A man phones home from his office and tells his wife: "Something has just come up. I have a chance to go fishing for a week. It's the opportunity of a lifetime. We leave right away. So pack my clothes, my fishing equipment, and especially my blue silk pajamas. I'll be home in an hour to pick them up."

He goes home in a hurry and grabs everything and rushes off. A week later he returns.

His wife asks: "Did you have a good trip, dear?"
He says: " Oh yes, great! But you forgot to pack my blue silk pajamas."

His wife smiles and says, "Oh no I didn't. I put them in your tackle box!"


A woman is in bed with her lover who also happens to be her husband's best friend. They make love for hours, and afterwards, while they're just laying there, the phone rings. Since it is the woman's house, she picks up the receiver. Her lover looks over at her and listens, only hearing her side of the conversation...
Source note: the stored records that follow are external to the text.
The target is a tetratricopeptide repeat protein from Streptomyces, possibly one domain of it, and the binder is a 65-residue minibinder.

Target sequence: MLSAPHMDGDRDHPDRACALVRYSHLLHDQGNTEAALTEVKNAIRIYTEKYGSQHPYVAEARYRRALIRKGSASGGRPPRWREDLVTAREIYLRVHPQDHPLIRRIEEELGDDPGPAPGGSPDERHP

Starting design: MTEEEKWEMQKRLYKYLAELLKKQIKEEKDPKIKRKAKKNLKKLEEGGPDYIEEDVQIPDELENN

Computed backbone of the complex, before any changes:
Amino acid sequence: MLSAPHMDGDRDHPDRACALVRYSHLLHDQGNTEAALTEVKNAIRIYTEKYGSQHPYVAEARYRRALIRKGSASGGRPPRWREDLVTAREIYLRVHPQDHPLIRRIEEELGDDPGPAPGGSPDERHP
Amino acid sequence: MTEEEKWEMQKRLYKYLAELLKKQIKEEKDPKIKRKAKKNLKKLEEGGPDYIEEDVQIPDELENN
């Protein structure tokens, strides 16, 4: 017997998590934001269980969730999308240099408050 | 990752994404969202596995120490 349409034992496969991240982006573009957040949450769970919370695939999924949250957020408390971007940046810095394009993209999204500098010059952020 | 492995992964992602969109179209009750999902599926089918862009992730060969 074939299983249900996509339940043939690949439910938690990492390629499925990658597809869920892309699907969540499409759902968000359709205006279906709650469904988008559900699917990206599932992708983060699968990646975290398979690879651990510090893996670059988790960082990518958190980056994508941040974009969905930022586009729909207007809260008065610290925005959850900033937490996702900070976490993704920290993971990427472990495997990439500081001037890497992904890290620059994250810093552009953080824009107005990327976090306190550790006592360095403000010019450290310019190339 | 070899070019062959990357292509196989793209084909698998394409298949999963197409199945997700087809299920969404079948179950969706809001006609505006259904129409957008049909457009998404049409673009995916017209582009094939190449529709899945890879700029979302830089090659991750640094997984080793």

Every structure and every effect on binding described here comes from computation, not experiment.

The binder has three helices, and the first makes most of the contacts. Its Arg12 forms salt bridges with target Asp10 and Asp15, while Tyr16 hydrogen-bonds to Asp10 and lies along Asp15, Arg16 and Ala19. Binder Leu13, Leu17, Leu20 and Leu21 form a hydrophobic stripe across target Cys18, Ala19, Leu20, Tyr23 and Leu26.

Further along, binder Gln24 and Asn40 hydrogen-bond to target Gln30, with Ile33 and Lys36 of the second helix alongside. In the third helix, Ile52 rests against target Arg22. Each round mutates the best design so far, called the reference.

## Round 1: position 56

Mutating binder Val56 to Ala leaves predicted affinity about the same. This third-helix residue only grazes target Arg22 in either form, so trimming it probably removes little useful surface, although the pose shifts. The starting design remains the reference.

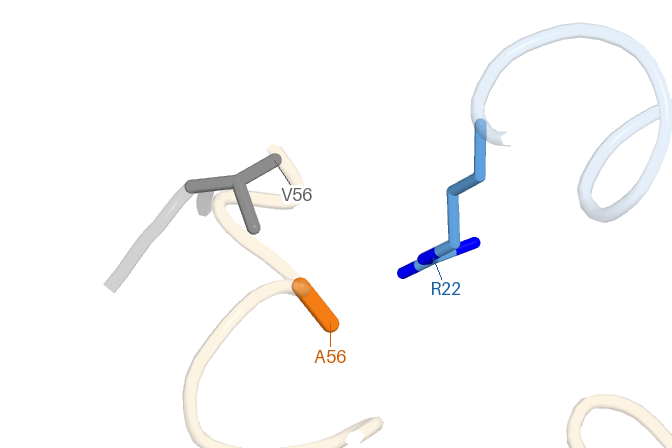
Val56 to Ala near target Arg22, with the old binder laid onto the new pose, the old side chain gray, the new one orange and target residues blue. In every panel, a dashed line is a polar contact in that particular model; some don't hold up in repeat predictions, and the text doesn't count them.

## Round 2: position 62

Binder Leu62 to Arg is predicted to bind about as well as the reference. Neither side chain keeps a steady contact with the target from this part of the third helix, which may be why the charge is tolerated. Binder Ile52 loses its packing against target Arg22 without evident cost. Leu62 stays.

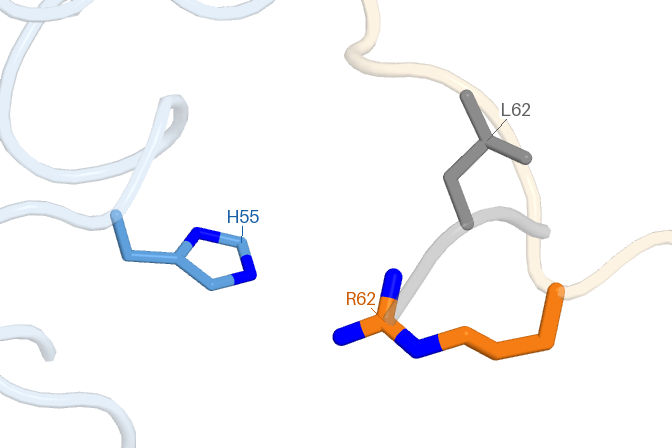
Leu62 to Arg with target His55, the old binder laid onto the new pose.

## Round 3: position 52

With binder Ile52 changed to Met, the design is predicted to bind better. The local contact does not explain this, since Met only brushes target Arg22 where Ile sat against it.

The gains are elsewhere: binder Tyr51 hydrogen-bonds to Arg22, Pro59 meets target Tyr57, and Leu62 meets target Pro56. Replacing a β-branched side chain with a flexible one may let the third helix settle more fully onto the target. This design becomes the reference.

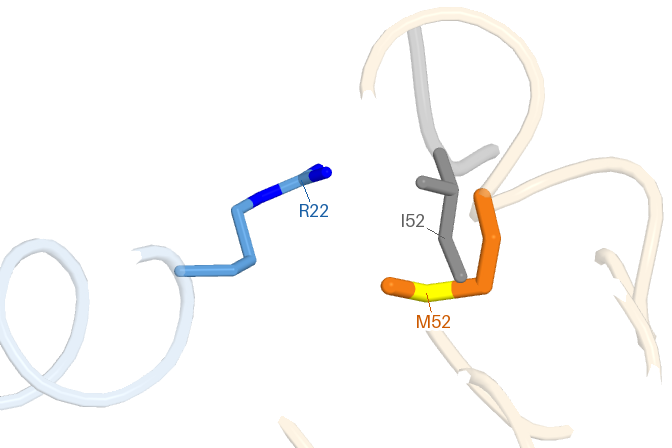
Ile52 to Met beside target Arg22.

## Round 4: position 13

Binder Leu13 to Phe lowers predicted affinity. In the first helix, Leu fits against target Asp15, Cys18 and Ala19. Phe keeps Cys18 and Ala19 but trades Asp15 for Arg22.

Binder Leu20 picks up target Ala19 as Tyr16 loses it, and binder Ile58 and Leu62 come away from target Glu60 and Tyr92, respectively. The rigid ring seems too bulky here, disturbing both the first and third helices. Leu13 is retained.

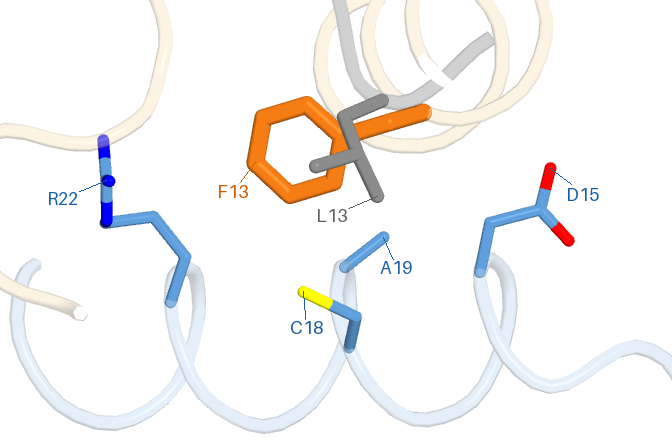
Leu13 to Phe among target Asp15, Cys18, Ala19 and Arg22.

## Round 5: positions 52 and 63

(She is speaking in a cheery voice)

"Hello? Oh, hi. I'm so glad that you called. Really? That's wonderful. I am so happy for you. That sounds terrific. Great! Thanks. Okay. Bye bye."

She hangs up the telephone and her lover asks, "Who was that?"
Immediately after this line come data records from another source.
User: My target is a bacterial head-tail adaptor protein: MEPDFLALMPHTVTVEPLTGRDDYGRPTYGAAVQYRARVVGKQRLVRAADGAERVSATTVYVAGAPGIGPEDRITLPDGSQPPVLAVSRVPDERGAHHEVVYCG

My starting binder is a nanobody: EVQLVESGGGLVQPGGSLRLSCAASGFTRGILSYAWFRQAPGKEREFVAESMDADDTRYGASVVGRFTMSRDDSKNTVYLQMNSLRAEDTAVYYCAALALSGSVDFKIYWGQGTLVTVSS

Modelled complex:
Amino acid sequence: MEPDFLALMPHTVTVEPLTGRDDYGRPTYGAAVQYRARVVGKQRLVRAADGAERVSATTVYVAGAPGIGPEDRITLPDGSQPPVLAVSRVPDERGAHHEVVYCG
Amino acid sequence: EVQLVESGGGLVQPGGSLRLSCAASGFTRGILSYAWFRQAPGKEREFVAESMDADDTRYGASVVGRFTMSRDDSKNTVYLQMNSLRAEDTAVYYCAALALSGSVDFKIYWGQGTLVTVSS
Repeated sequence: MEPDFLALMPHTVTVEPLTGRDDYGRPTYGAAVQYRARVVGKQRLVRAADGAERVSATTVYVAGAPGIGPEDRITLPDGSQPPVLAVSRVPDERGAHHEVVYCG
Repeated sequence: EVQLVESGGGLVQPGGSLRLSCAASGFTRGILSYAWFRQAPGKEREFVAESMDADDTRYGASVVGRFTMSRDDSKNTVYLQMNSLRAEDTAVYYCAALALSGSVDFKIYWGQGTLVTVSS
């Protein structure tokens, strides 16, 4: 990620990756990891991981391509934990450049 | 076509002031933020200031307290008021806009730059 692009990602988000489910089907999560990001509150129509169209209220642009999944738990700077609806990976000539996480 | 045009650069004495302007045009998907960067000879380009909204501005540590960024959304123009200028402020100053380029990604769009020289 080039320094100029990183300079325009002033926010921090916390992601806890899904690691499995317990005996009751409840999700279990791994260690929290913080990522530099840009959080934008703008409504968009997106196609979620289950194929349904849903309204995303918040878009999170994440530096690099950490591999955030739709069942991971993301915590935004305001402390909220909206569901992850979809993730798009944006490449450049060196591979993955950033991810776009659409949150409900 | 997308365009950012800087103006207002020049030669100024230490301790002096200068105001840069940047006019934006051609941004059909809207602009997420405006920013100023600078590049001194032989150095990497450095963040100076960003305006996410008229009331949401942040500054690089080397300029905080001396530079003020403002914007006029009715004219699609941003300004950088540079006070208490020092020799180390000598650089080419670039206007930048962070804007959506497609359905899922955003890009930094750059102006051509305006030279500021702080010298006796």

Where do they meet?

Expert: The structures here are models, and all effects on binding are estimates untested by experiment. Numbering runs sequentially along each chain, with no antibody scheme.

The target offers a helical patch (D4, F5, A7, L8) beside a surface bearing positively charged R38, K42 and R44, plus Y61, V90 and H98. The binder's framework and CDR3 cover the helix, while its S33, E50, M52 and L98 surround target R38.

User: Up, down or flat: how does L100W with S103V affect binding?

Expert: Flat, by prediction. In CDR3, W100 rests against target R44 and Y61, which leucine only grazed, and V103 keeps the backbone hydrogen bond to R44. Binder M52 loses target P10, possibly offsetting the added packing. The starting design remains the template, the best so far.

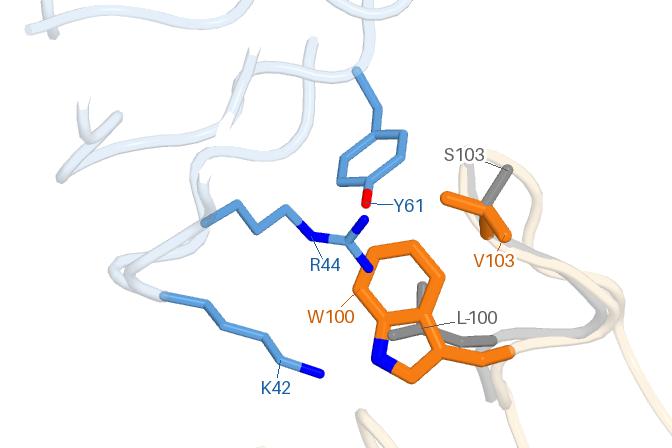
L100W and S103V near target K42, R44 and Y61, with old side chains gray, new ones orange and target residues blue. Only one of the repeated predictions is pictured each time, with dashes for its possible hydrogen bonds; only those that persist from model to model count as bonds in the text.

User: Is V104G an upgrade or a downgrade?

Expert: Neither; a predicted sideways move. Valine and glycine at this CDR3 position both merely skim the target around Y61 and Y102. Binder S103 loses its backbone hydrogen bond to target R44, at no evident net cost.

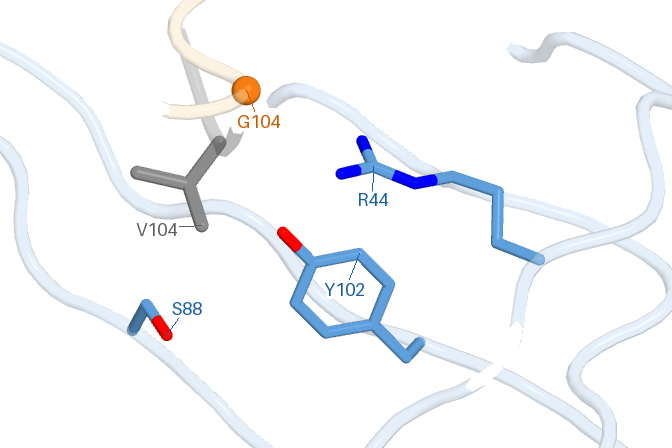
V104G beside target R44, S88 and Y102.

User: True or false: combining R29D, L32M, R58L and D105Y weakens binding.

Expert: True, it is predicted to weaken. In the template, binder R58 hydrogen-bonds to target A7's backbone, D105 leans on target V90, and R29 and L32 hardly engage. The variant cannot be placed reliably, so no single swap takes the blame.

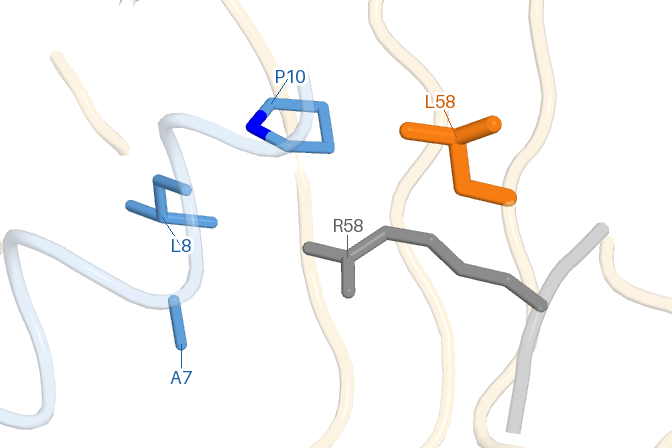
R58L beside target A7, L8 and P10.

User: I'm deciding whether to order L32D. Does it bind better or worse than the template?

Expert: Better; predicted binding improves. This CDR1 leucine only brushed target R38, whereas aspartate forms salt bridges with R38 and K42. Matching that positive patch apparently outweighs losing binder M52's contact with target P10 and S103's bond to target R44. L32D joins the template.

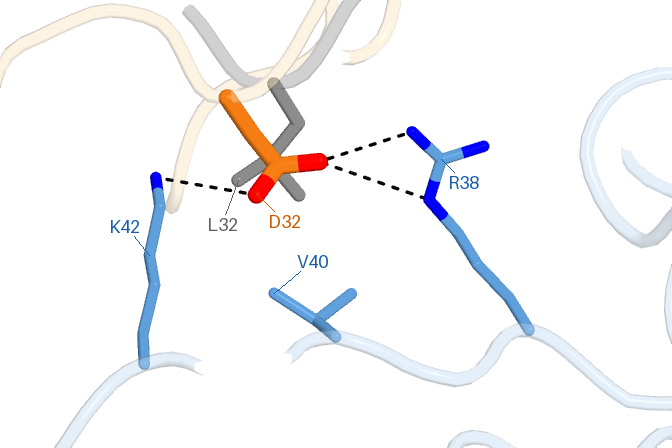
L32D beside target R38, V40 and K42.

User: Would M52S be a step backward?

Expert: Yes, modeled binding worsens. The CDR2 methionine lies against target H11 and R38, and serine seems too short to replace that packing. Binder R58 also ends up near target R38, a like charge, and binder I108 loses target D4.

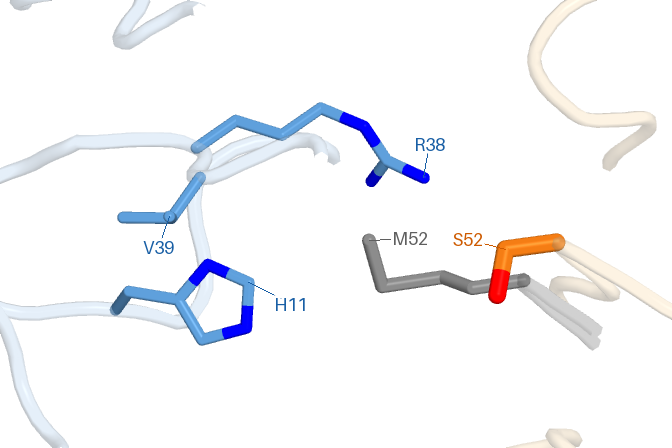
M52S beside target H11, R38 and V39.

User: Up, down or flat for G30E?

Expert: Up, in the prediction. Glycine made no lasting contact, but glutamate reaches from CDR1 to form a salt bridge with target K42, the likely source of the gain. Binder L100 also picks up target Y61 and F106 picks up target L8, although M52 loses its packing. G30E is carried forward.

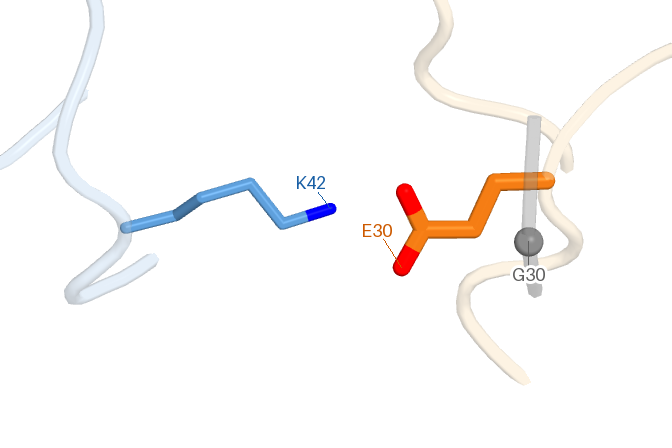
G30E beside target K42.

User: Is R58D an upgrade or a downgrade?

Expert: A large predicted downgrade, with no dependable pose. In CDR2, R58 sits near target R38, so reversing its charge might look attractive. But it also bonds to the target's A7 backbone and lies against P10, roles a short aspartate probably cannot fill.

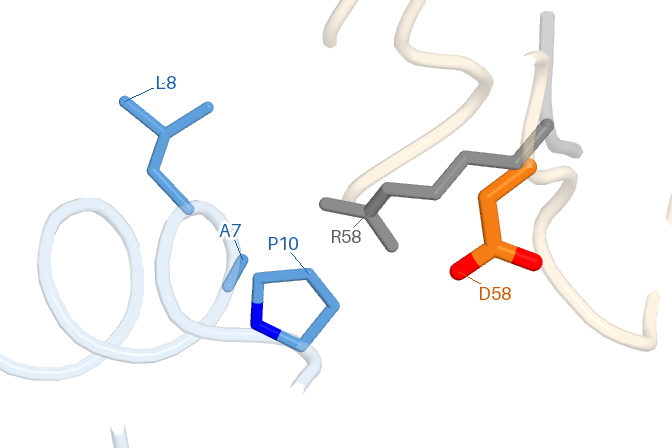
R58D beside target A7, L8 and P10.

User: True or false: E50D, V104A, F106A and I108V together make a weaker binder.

"Oh" she replies, "That was my husband telling me all about the wonderful time he's having on his fishing trip with you."



TOP 10 REASONS FISHING IS BETTER THAN SEX....

LASTS FROM DAWN TILL DUSK
YOU HAVE YOUR OWN SECRET HOLE
ALLOWED SEVERAL FISH DAILY
CAN CHOOSE THE LENGTH OF YOUR ROD
CAN FISH ANY TIME OF THE MONTH
YOU CLEAN IT BEFORE YOU EAT IT
ABLE TO TAKE A NAP WHILE YOU FISH
THE COST OF BAIT IS CHEAPER THAN A DATE
YOU CAN ALWAYS THROW IT BACK
YOUR FAVORITE CATCH CAN BE MOUNTED ON THE WALL


The old Indian chief sat in his home on the reservation, smoking his ceremonial pipe, eyeing the two U.S. government officials sent to interview him. "Chief Two Eagles," one official began, "you have observed the white man for many years. You have seen all his progress and all his problems." The chief nodded. The official continued, "What do you think of all the white man has done?" The chief stared at the officials for more than a minute, and then calmly replied. "When white man found the land, Indians were running it. No taxes. No debt. Plenty buffalo, plenty beaver. Women did most of the work. Medicine man free. Indian men hunted and fished all the time." The chief paused, then added, "Only white man dumb enough to think he could improve system like that."